Fully Distributed, Flexible Compositional Visual Representations via Soft Tensor Products
Bethia Sun, Maurice Pagnucco, Yang Song
TL;DR
This work tackles the challenge of learning distributed, compositional representations in vision by extending Smolensky's Tensor Product Representations to a continuous, flexible form called Soft TPR. A dedicated Soft TPR Autoencoder learns these representations by enforcing a closeness constraint to an explicit TPR while using weak supervision and a TPR decoder to preserve semantic structure. Empirically, Soft TPR yields state-of-the-art disentanglement, faster convergence, and superior sample efficiency on downstream tasks, outperforming symbolic slot-based baselines and traditional TPR methods. The findings suggest that releasing the strict algebraic constraints of classical TPR in favor of a relaxed, distributed form can better align with deep learning's distributed and gradient-driven learning dynamics, with potential extensions to hierarchical compositionality.
Abstract
Since the inception of the classicalist vs. connectionist debate, it has been argued that the ability to systematically combine symbol-like entities into compositional representations is crucial for human intelligence. In connectionist systems, the field of disentanglement has gained prominence for its ability to produce explicitly compositional representations; however, it relies on a fundamentally symbolic, concatenative representation of compositional structure that clashes with the continuous, distributed foundations of deep learning. To resolve this tension, we extend Smolensky's Tensor Product Representation (TPR) and introduce Soft TPR, a representational form that encodes compositional structure in an inherently distributed, flexible manner, along with Soft TPR Autoencoder, a theoretically-principled architecture designed specifically to learn Soft TPRs.
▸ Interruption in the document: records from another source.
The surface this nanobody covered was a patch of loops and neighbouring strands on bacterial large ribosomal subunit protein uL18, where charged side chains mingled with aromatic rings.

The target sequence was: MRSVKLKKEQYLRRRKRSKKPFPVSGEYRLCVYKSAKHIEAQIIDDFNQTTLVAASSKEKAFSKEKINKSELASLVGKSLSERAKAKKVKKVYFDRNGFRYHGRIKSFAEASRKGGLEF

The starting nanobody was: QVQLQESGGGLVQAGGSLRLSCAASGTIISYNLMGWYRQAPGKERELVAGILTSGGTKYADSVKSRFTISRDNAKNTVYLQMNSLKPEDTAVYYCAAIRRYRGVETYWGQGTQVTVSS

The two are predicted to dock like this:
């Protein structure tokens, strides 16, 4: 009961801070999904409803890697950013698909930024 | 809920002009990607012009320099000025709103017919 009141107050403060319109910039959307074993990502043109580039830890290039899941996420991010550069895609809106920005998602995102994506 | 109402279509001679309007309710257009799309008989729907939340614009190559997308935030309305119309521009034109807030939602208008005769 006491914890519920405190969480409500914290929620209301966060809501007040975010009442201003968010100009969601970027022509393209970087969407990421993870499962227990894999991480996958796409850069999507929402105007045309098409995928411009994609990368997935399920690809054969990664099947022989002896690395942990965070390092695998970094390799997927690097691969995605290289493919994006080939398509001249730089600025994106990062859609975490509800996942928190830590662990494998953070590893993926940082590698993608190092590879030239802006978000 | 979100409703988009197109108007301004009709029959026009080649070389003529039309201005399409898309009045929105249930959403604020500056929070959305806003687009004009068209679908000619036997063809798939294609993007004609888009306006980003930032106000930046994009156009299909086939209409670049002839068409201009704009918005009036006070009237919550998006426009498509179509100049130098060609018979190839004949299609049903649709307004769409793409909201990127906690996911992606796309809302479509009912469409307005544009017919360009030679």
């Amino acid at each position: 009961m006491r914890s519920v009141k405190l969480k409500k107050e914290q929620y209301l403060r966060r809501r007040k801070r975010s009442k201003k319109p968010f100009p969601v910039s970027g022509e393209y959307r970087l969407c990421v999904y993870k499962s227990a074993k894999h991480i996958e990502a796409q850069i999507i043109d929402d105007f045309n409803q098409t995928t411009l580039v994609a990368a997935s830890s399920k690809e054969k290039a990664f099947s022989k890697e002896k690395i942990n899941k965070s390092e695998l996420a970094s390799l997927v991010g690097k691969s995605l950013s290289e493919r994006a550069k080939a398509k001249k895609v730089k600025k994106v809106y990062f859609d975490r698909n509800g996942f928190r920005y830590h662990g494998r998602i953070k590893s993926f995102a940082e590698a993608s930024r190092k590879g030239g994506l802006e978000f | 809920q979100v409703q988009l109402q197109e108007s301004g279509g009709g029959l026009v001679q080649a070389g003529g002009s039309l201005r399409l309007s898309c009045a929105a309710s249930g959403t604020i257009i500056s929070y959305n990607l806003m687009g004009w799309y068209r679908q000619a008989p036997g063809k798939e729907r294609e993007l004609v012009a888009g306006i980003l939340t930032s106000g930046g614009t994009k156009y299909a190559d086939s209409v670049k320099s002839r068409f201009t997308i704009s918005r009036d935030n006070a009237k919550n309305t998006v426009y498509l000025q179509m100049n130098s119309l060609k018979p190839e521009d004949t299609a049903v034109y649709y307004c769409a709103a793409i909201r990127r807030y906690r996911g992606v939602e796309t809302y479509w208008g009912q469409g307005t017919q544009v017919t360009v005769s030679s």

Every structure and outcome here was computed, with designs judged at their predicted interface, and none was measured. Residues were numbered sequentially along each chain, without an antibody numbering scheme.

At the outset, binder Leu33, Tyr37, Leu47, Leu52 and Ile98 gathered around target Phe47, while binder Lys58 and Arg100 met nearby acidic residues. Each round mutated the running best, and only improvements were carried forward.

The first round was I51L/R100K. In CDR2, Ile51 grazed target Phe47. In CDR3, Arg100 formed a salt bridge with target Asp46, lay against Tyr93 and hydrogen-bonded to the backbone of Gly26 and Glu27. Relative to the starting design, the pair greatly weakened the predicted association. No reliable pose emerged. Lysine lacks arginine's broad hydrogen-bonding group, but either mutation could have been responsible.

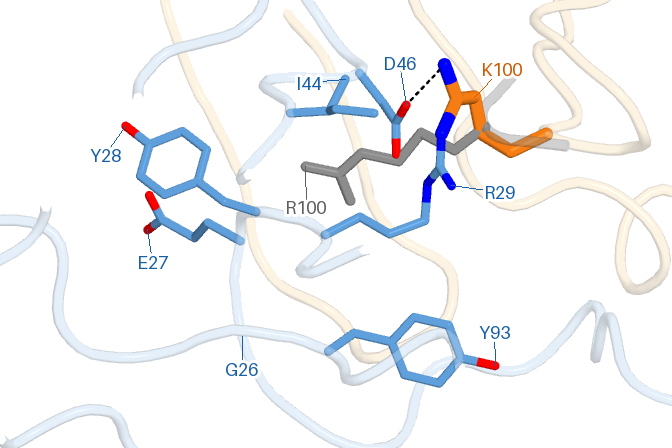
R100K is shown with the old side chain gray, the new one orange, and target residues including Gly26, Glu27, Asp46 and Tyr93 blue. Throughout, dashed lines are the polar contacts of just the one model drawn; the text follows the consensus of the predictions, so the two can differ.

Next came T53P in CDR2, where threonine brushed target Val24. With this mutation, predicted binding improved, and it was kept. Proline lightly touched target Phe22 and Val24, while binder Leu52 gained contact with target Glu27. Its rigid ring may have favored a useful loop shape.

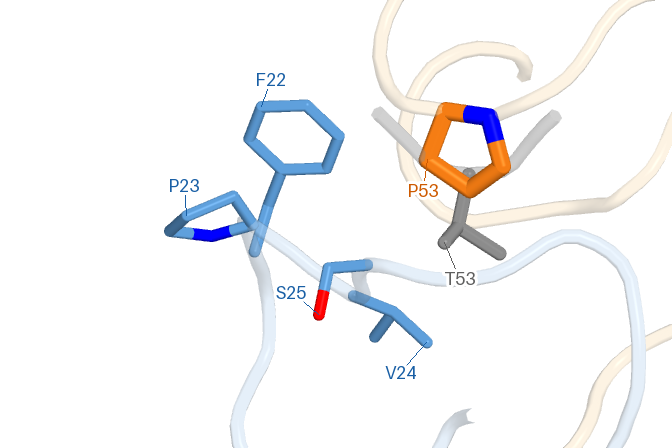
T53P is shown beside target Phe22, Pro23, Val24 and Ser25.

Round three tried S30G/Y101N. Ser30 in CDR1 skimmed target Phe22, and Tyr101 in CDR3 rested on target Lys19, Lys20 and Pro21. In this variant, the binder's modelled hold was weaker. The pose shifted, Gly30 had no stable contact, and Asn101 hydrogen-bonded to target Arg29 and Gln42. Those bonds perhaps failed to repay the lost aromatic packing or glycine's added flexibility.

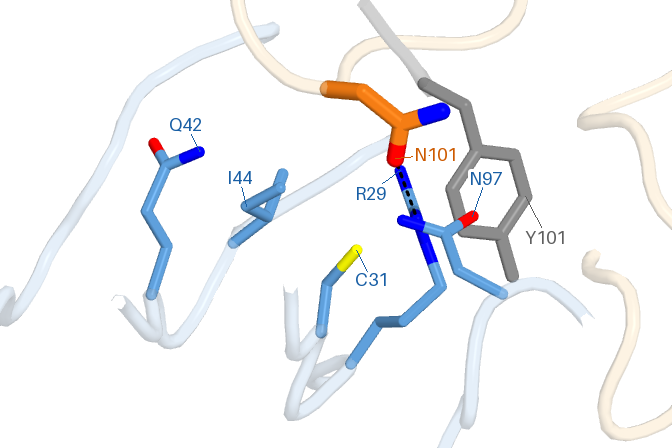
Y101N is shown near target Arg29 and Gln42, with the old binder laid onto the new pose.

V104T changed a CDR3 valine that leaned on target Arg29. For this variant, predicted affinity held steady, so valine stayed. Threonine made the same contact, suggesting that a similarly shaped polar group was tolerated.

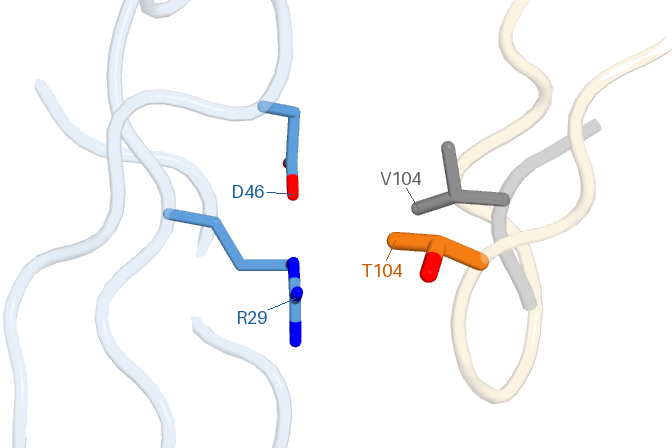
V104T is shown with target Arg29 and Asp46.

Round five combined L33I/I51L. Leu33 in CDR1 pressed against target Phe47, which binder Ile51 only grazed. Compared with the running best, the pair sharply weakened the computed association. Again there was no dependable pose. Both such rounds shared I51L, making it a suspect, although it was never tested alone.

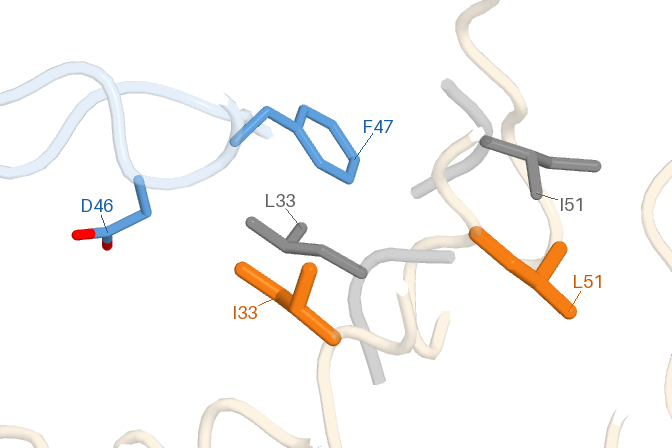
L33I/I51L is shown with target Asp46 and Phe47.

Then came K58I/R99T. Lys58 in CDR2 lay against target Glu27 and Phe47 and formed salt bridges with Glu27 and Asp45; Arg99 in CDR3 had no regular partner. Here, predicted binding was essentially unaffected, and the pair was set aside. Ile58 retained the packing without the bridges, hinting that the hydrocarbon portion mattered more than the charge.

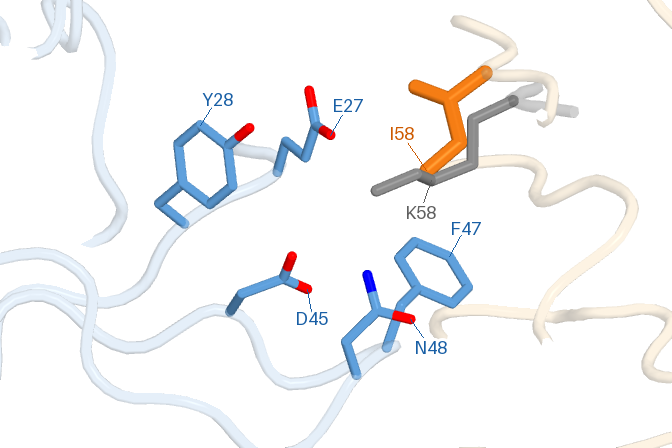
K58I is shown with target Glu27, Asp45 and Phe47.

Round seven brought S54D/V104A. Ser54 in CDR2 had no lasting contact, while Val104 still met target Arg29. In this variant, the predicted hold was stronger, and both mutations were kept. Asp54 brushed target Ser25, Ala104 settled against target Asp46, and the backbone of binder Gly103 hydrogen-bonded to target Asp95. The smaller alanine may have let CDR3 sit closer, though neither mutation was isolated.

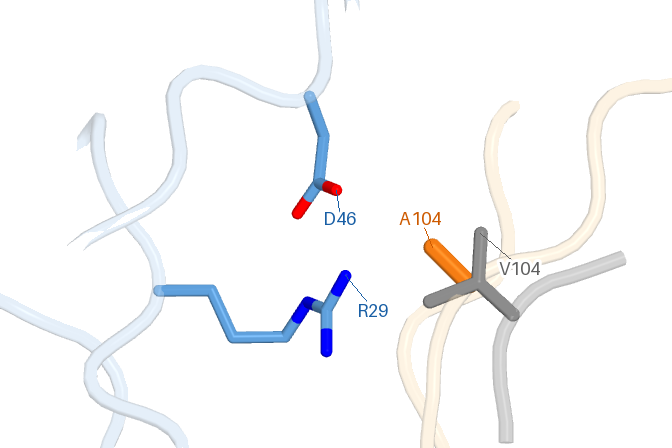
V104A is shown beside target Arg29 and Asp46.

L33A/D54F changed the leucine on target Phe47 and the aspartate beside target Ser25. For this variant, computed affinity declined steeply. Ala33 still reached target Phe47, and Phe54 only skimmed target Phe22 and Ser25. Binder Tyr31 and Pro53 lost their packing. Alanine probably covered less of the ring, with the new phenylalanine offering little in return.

Comprehensive evaluations in the visual representation learning domain demonstrate that the Soft TPR framework consistently outperforms conventional disentanglement alternatives -- achieving state-of-the-art disentanglement, boosting representation learner convergence, and delivering superior sample efficiency and low-sample regime performance in downstream tasks. These findings highlight the promise of a distributed and flexible approach to representing compositional structure by potentially enhancing alignment with the core principles of deep learning over the conventional symbolic approach.